◆ YOUR OBJECTIVE
Pick out each line in these entries that contains the string "What".

-------- RECORDS FOR THE EXERCISE

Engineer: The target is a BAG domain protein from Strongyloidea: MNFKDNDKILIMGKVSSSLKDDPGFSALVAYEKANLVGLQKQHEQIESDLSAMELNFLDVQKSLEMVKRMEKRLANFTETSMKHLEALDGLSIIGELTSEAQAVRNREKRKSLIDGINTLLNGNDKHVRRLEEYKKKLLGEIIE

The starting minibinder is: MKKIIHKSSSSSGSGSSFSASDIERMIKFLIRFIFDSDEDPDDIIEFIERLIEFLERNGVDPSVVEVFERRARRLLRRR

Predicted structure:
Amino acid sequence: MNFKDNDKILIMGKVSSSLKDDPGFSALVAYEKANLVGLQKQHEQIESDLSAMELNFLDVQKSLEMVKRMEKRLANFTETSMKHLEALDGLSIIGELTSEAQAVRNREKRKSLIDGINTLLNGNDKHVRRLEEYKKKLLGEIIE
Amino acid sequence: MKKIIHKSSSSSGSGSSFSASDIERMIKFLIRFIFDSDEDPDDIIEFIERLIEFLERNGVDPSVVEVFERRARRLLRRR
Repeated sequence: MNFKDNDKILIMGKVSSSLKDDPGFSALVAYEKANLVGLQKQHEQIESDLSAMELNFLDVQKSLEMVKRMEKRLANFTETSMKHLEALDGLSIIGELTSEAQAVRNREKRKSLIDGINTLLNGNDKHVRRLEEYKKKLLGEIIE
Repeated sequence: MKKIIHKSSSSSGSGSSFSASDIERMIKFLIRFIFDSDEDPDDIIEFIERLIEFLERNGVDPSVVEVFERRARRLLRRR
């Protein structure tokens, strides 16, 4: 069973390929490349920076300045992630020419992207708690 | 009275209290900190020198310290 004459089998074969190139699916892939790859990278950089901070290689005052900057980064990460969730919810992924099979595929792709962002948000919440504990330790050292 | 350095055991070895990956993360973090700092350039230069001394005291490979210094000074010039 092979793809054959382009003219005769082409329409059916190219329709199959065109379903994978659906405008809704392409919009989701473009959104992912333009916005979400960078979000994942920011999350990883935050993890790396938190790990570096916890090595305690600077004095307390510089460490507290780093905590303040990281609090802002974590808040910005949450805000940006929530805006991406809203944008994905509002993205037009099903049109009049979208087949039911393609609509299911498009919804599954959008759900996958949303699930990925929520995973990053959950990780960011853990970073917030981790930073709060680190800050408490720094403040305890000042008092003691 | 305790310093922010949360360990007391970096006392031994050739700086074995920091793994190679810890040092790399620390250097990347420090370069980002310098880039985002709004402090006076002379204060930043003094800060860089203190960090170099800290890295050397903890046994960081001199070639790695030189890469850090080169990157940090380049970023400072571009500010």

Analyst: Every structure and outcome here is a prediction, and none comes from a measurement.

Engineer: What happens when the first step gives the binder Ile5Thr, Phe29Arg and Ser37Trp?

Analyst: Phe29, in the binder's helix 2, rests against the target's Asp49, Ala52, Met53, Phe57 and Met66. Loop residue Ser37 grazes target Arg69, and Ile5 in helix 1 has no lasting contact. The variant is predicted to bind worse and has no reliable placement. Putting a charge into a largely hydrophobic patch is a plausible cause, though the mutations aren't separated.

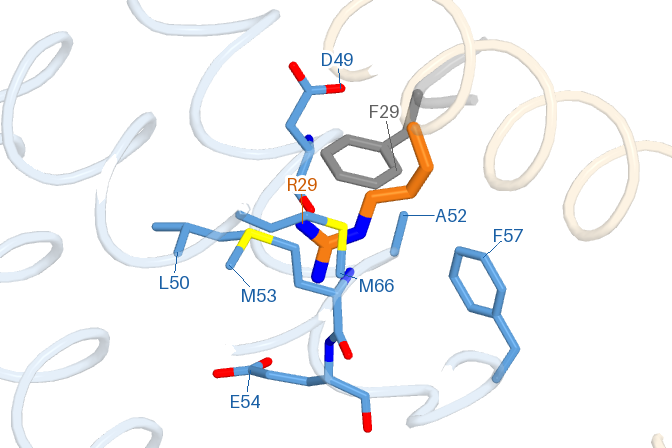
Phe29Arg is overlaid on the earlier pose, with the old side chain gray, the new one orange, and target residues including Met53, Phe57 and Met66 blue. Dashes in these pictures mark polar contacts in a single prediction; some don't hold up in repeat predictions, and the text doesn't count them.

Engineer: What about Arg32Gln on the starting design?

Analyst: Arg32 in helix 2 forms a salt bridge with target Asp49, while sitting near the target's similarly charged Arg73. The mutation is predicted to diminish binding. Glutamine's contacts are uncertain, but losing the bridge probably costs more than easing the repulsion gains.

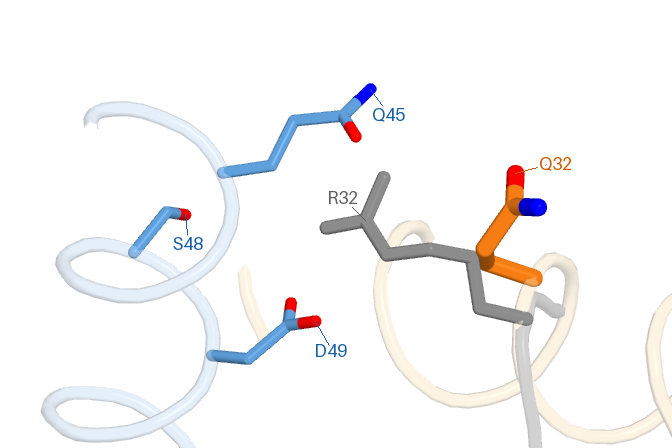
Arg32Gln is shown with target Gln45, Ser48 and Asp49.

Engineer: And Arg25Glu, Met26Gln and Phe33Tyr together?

----------------

◆ ANSWER TO THIS PROBLEM
Engineer: What happens when the first step gives the binder Ile5Thr, Phe29Arg and Ser37Trp?
Engineer: What about Arg32Gln on the starting design?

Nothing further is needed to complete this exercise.